Published on July 19th, 2010 | by Zachary Shahan
Top Environmental Stories of the Year, Other than BP Oil Spill (7 Green Bloggers)
Biggest environmental story of the year? Ask 7 green bloggers and you get 7 different (but good) answers.
We’re a little more than halfway through the year and I decided to ask 7 leading green bloggers what they thought was the biggest environmental story of the year so far. I asked them to choose something other than the BP oil spill, since I thought that was sort of the obvious choice, but it turns out most of them wouldn’t choose that story anyway.
In the end, I got 7 interesting and completely different answers to this question. I think they are all great responses.
The specific question: “Other than the BP oil spill, what do you think is the biggest environmental story of the year so far?”
“Never underestimate the impact of the choices people make daily as the greatest environmental impact. From my perspective, the meal choices we make three times a day is tremendous. Which is a direct tie to our very broken agriculture system. The biggest untold story? As the president’s wife goes on tour against childhood obesity and food deserts, the president quietly keeps appointing Big Ag lobbyists and former employees to key positions that govern our food policy and safety. Seems to be quite a contradiction.”
Beth Bader is the author of Expatriates Kitchen, a writer on Eat Local Challenge, and co-author of the upcoming book The Cleaner Plate Club: Recipes and Advice for Getting Real Kids to Love Real Food.

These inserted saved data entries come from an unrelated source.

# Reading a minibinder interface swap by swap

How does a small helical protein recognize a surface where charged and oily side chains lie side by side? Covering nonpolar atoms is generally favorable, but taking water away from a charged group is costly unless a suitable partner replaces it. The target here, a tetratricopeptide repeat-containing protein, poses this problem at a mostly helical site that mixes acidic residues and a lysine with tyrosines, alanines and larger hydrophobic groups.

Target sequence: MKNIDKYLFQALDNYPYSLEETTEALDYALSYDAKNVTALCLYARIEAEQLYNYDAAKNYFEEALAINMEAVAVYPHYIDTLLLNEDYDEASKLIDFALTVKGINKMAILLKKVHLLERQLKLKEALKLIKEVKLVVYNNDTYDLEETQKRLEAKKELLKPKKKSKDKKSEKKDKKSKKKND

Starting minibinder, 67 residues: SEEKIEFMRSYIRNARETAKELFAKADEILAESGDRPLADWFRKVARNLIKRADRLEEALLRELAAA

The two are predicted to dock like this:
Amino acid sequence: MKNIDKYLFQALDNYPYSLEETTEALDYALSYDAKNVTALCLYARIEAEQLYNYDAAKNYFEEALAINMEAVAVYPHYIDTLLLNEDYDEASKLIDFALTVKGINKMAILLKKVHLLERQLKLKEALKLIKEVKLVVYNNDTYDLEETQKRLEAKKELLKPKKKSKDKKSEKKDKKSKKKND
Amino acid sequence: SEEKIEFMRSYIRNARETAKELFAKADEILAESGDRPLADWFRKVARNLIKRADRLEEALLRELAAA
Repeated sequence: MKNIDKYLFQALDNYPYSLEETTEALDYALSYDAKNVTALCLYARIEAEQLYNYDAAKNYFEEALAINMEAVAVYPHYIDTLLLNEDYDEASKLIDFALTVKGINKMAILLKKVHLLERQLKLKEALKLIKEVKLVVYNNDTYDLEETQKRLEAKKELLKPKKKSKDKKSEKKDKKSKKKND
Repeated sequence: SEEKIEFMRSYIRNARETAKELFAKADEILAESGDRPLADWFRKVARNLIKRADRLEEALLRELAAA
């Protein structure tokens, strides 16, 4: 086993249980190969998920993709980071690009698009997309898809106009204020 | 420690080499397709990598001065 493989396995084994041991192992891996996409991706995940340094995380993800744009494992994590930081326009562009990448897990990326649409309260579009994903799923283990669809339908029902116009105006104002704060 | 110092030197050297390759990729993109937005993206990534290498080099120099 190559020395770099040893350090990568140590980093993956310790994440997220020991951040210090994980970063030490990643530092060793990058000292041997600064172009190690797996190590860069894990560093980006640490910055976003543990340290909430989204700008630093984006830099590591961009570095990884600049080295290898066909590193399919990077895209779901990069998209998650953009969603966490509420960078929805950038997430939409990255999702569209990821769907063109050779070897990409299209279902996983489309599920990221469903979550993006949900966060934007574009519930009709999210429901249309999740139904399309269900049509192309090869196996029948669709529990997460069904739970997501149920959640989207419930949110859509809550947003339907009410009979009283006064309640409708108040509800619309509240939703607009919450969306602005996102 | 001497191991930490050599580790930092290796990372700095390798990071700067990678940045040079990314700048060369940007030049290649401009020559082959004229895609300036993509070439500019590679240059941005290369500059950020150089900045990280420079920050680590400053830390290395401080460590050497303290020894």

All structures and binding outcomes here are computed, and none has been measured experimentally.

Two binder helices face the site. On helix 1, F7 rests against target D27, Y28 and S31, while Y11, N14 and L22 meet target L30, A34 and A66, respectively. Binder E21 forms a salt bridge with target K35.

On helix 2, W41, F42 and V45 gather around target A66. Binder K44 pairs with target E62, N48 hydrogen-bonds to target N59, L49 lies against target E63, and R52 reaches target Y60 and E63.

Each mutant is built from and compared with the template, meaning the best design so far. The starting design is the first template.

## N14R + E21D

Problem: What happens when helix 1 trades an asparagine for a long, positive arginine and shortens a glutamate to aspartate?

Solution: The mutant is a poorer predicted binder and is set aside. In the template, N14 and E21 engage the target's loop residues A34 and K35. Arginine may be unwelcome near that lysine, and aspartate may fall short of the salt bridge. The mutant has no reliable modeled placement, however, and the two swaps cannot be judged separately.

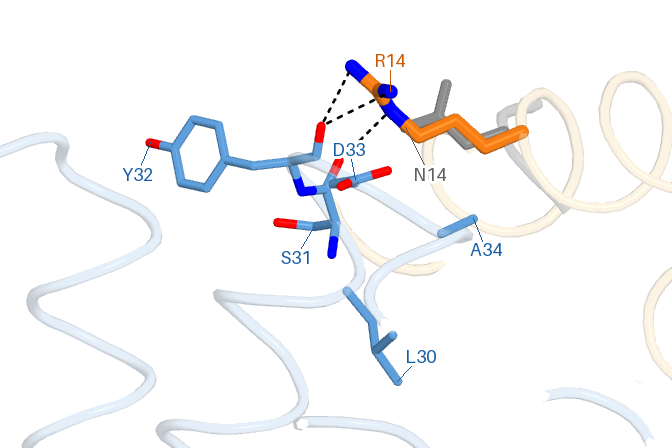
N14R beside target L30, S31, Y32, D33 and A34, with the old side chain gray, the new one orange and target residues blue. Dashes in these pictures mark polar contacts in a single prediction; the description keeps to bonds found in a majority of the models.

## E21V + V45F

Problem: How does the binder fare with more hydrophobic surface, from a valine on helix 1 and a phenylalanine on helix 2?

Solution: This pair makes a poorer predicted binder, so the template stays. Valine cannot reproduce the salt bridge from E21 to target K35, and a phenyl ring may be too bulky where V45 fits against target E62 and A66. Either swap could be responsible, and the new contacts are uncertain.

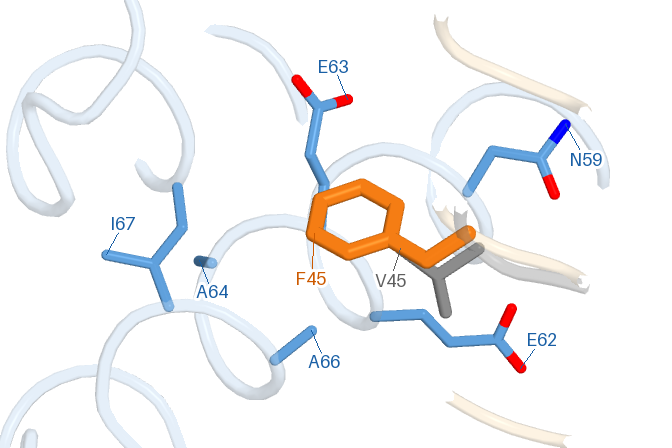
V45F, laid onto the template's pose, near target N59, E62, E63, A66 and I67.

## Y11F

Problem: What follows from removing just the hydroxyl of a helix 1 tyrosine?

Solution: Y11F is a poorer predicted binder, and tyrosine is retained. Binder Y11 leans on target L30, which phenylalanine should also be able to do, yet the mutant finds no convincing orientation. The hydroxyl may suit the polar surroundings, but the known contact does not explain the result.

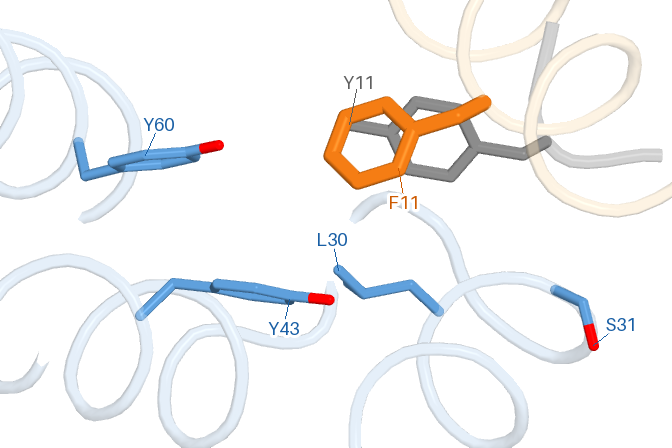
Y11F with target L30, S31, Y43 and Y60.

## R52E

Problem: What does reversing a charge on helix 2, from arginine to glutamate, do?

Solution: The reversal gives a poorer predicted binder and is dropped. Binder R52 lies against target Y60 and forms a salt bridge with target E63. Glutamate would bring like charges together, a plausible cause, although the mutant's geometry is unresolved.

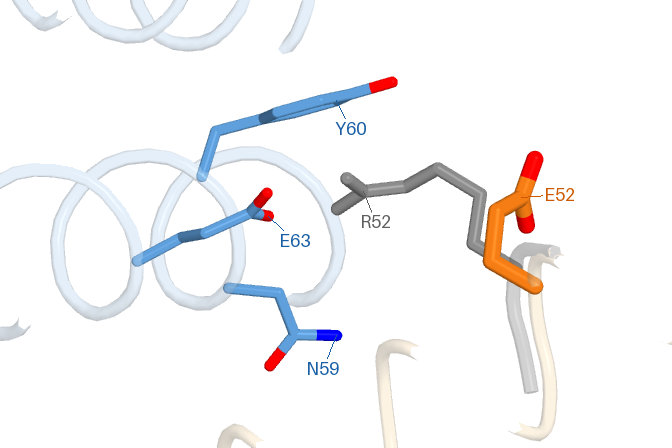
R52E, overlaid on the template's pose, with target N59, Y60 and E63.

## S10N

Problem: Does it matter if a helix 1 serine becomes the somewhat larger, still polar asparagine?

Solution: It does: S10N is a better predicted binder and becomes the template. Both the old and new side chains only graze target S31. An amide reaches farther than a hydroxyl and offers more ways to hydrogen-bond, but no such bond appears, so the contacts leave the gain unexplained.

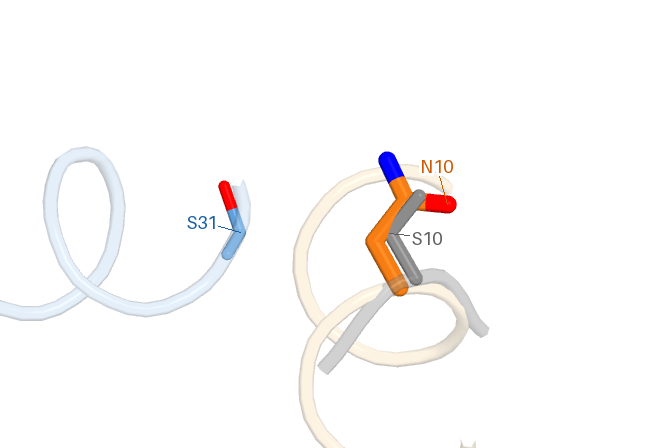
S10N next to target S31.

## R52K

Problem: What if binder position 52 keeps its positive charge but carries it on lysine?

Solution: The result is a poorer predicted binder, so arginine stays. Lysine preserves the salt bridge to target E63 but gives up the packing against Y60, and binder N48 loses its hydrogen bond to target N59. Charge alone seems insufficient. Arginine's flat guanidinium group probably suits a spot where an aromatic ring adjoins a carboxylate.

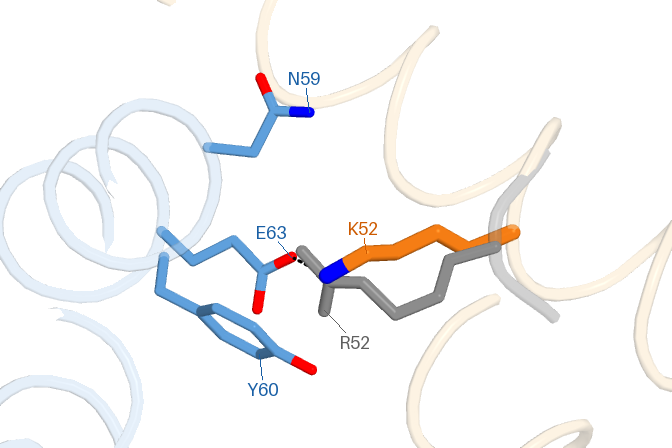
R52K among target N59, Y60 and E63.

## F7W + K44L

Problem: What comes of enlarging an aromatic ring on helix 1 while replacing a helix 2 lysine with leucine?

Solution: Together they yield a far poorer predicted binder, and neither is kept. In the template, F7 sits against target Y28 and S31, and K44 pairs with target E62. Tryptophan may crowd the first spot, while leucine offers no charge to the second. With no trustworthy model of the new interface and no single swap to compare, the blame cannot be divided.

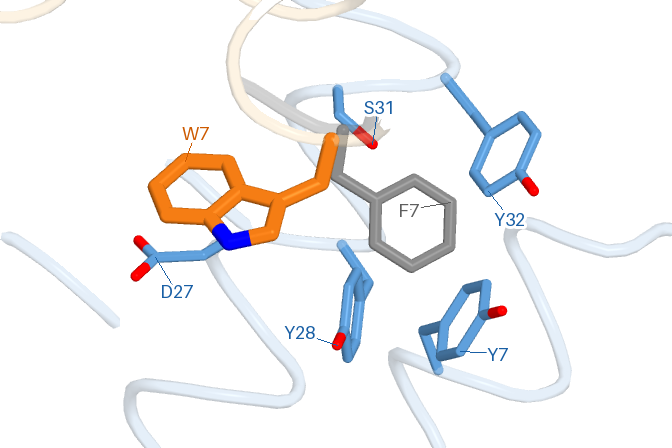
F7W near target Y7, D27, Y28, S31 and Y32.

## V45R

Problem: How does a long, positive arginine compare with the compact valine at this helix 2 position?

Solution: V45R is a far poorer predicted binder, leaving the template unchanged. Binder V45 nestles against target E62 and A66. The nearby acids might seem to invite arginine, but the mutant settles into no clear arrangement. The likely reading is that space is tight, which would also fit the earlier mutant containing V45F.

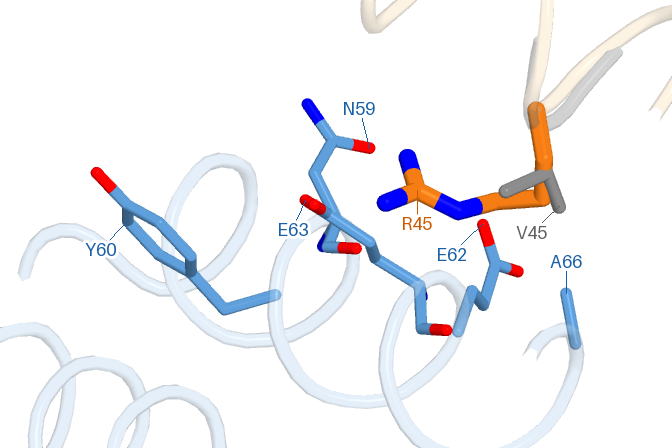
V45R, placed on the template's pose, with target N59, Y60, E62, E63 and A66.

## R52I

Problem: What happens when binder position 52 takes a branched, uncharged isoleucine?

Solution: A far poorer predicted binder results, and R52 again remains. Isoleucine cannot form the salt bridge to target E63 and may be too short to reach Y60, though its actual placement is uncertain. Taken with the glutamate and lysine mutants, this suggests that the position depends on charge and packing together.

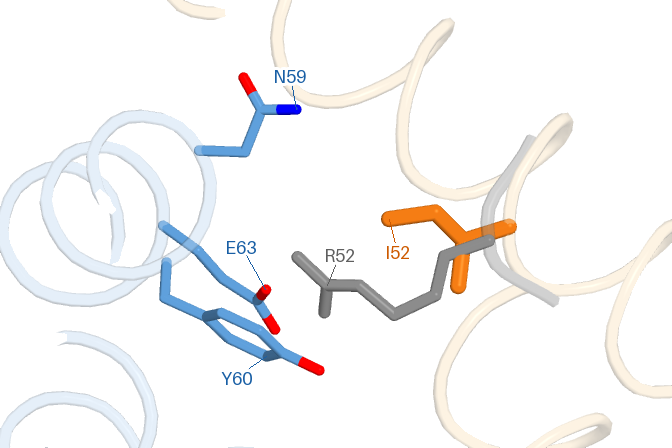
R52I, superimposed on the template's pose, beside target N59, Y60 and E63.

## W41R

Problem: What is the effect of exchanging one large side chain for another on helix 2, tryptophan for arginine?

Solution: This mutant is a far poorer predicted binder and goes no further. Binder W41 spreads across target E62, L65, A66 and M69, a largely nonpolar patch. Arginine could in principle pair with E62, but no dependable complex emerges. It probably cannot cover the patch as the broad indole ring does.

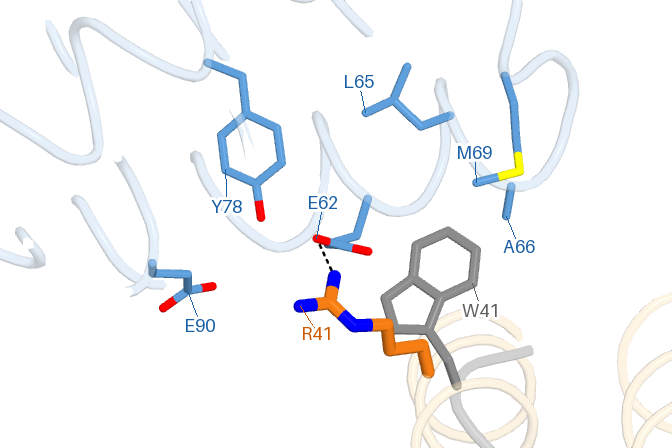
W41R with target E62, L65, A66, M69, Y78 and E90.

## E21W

“The decline in public concern for the environment that occurred while environmental news and communications were at an all-time high. Mainstream media coverage of the environment peaked late last year during COP15 and this year with the 40th anniversary of Earth Day. But rather than increase the concern that Americans hold for the environment, it appears to have had the opposite effect. A Gallup Poll in April found that for the first time in ten years, Americans prioritized energy above the environment and another saw a nine point drop (from 70% to 61%) in the overall percentage of Americans holding a positive orientation toward the environmental movement in the past three years. In May a Pew Research poll found that less than a third of the public thought Congress should address Climate Change. These largely continue a trend in public opinion from last year: the more we talk about the environment, the less the public seems to think that it is an important issue. As always, there are extenuating circumstances. The global economic crisis put more emphasis on jobs and the economy. Political polarization seems to be at an all-time high. Climategate. etc. etc. But some of the responsibility for the declining public support likely lies with the environmental community. They need to take this as a wake-up call and commit to finding better, more convincing ways to talk about the environment. If they don’t, these numbers can be expected to get worse.”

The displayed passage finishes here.